→ Task to carry out:
Exactly the lines from the one containing "T101N beside TonB's N78, A79 and T82." through the end of the entries, both ends included, are to be output.

→ Data provided:
========

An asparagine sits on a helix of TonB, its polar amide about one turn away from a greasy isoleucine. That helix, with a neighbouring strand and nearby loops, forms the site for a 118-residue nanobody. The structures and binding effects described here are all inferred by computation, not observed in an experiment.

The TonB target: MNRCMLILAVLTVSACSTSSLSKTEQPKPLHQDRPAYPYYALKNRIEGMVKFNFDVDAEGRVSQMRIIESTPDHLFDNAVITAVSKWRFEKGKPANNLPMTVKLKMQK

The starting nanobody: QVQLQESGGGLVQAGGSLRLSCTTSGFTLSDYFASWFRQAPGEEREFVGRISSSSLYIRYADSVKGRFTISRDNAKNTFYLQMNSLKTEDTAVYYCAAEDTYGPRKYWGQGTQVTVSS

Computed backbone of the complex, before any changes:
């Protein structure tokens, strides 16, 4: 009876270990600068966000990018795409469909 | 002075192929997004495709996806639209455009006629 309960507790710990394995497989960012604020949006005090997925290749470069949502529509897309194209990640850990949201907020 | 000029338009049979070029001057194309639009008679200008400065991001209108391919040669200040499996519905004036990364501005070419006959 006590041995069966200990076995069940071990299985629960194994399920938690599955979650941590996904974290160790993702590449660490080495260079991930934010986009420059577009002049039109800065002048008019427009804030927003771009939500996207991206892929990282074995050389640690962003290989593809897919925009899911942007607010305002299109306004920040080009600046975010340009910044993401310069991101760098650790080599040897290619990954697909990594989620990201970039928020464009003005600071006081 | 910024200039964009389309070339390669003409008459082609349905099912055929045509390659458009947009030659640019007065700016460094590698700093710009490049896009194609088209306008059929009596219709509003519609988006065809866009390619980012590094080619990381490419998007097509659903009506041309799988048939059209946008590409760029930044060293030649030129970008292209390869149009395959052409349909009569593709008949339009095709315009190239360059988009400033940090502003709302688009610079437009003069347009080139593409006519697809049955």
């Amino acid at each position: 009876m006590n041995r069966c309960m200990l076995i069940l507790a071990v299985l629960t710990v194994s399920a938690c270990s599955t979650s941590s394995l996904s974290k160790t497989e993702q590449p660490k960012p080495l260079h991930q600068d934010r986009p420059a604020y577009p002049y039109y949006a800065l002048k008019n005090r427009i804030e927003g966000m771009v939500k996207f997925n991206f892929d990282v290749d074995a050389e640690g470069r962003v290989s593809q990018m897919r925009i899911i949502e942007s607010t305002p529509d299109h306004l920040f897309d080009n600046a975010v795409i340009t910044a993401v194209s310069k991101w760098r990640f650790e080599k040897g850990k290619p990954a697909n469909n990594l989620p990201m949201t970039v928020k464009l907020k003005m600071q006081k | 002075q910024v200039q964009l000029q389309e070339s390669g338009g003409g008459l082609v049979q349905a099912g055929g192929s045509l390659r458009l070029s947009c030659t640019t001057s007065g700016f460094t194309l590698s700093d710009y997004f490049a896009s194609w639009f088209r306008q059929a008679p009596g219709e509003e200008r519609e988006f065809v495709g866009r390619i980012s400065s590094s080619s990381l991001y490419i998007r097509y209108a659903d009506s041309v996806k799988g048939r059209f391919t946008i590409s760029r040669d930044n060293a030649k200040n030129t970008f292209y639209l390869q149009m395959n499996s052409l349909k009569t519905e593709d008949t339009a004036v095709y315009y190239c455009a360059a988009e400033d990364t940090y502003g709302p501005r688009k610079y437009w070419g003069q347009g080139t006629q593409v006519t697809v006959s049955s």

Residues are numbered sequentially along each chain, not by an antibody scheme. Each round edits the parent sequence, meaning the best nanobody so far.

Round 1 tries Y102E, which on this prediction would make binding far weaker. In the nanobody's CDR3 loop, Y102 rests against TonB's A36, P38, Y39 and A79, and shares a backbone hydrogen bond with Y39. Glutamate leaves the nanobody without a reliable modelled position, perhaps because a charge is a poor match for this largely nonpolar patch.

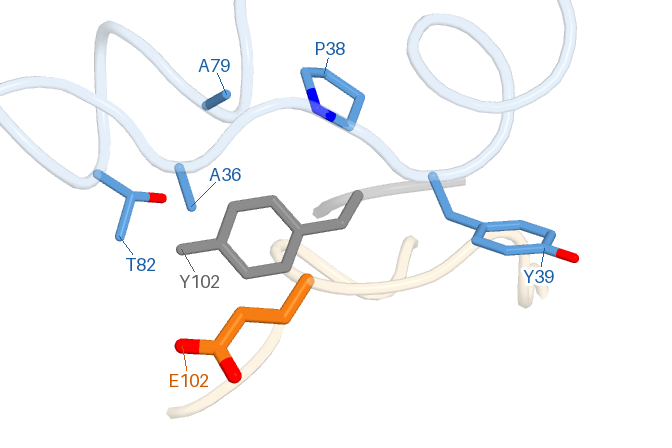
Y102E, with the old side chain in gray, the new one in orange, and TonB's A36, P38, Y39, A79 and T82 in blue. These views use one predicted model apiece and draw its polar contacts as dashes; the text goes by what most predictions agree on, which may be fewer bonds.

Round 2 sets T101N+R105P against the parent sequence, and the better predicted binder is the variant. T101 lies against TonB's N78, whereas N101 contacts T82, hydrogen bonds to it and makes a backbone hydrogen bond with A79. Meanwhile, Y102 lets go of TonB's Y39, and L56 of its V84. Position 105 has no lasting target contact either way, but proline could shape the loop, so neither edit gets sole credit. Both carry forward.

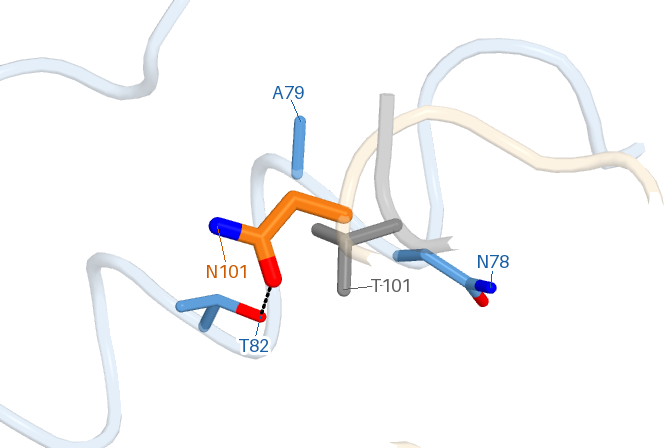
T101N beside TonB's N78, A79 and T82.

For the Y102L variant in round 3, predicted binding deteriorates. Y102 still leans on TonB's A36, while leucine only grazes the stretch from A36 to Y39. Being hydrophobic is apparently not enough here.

========

→ Result of this task:
T101N beside TonB's N78, A79 and T82.

For the Y102L variant in round 3, predicted binding deteriorates. Y102 still leans on TonB's A36, while leucine only grazes the stretch from A36 to Y39. Being hydrophobic is apparently not enough here.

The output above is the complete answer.